Please filter the data below down to the lines holding the string "surface".
Start of MATERIAL FOR THIS TASK
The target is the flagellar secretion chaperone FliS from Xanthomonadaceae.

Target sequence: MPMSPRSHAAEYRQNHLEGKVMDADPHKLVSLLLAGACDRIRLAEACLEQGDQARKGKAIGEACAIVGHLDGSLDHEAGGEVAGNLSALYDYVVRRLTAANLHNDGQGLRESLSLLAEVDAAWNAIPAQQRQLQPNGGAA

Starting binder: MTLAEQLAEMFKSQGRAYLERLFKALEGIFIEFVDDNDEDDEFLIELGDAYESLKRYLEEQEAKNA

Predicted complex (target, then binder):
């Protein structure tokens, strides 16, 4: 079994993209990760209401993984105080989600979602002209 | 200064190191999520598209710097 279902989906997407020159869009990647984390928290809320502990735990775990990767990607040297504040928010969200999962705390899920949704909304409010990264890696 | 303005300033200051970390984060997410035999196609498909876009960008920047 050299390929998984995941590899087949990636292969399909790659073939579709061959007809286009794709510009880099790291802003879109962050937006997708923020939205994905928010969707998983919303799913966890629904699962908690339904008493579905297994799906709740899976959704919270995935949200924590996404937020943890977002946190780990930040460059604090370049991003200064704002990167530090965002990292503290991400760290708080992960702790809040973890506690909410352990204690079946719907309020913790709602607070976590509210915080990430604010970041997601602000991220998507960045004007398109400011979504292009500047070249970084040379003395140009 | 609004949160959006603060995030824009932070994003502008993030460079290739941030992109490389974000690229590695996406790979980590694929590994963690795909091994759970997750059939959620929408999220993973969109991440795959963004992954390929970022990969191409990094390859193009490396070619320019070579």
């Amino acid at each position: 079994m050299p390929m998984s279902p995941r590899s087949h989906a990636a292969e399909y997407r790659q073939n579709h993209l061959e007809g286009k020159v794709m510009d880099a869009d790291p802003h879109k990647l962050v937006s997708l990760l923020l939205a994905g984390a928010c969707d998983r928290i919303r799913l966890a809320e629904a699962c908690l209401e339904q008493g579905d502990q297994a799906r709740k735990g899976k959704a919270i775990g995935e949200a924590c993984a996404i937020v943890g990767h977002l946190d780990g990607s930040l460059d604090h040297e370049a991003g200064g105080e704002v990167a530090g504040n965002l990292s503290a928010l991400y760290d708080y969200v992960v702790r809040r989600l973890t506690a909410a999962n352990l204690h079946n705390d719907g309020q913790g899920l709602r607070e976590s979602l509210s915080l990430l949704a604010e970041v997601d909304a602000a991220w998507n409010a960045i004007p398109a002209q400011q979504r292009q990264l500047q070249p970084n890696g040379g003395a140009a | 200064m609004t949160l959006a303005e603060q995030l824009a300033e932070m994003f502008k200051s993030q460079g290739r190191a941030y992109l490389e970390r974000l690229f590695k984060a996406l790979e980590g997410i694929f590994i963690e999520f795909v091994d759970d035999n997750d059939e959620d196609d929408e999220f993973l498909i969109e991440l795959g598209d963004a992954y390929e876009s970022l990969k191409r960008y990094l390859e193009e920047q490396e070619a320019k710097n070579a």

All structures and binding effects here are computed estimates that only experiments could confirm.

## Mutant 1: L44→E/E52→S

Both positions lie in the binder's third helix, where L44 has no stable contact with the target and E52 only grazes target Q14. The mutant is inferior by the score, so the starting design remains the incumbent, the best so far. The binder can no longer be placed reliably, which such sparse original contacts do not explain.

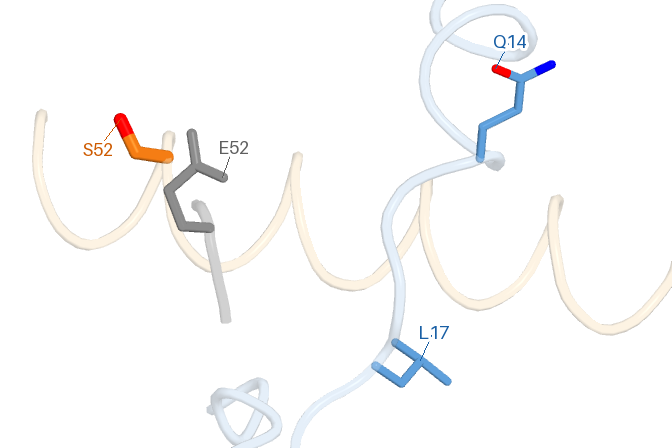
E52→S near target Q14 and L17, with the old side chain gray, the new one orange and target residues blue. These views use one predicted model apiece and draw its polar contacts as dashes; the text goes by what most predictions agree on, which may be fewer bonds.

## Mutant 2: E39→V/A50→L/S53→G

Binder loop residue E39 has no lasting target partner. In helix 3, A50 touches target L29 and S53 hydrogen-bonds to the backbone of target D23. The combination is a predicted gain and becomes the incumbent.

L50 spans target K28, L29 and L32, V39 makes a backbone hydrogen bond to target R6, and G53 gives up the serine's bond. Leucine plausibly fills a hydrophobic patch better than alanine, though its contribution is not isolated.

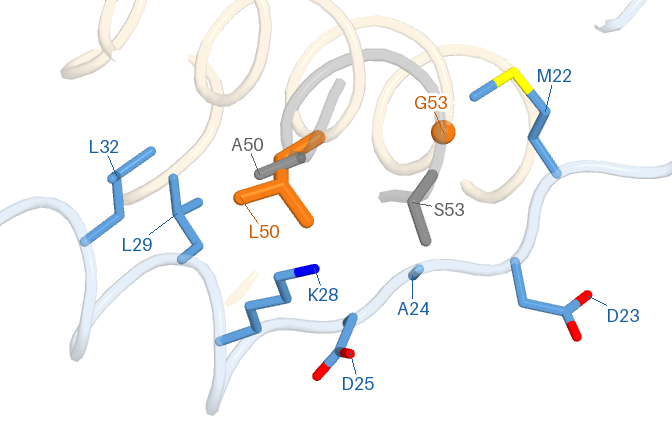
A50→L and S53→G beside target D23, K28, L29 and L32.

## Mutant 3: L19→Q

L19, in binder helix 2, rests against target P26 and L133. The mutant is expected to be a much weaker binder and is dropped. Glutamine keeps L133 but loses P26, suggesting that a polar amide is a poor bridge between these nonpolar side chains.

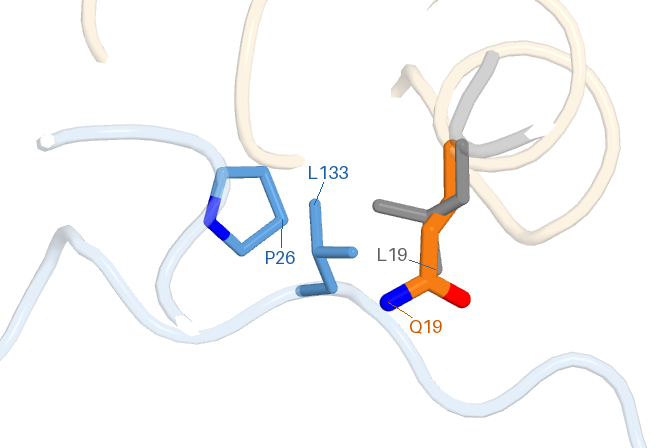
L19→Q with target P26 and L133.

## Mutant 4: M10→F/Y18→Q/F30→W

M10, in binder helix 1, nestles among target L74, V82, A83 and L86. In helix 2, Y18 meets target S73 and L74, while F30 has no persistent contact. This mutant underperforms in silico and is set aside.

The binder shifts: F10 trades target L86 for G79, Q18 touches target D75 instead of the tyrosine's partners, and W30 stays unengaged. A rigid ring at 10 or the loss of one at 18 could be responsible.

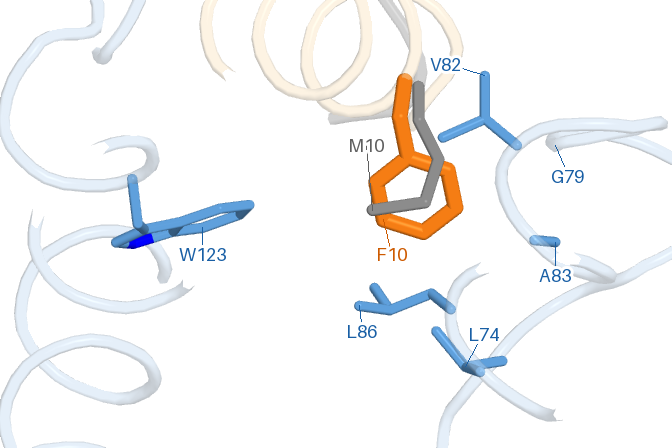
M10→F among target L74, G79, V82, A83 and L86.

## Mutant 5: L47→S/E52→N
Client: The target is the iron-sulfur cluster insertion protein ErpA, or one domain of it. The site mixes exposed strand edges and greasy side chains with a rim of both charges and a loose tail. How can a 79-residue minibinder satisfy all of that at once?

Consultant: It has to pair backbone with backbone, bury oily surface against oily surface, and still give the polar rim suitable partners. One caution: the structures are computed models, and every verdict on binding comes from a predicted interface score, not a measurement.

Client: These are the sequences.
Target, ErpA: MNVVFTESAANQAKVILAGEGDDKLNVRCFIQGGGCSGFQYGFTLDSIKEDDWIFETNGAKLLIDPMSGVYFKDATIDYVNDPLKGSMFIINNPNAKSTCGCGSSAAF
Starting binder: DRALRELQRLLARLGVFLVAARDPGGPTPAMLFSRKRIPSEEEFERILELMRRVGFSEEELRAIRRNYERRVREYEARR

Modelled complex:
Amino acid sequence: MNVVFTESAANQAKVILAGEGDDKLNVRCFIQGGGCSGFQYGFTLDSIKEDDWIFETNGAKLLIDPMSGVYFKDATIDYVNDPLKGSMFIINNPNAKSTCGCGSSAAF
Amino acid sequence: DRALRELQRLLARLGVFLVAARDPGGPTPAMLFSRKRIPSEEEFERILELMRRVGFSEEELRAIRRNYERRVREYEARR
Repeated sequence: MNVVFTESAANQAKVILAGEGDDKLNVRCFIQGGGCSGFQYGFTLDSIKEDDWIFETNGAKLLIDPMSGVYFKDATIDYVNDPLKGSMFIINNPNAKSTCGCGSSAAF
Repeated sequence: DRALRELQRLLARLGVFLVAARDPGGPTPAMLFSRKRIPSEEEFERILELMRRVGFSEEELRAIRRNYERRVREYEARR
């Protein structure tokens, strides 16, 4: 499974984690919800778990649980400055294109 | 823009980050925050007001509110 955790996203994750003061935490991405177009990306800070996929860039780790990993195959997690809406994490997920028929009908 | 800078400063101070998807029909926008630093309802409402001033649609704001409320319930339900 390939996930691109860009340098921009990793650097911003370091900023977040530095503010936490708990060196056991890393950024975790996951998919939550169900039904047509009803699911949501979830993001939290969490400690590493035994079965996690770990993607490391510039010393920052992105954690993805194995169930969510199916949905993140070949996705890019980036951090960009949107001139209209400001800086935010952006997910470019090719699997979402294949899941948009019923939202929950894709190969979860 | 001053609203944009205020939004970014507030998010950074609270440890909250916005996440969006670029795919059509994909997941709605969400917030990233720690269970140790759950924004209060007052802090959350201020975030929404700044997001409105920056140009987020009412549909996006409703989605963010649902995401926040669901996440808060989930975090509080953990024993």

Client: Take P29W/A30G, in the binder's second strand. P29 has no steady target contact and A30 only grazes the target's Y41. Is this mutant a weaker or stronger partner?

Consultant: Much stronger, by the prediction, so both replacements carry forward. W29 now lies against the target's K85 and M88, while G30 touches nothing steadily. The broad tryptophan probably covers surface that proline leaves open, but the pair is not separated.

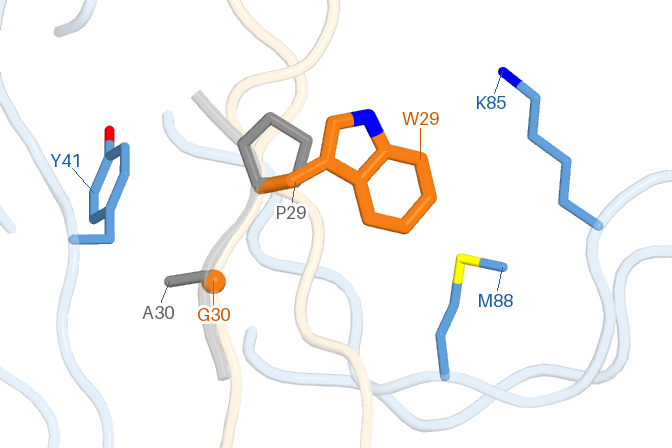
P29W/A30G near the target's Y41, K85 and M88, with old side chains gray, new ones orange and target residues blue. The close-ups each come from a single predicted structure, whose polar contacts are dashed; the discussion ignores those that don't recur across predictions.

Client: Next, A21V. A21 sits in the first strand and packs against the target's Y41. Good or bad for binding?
End of MATERIAL FOR THIS TASK
_RESPONSE BOX:_
Consultant: It has to pair backbone with backbone, bury oily surface against oily surface, and still give the polar rim suitable partners. One caution: the structures are computed models, and every verdict on binding comes from a predicted interface score, not a measurement.
Consultant: Much stronger, by the prediction, so both replacements carry forward. W29 now lies against the target's K85 and M88, while G30 touches nothing steadily. The broad tryptophan probably covers surface that proline leaves open, but the pair is not separated.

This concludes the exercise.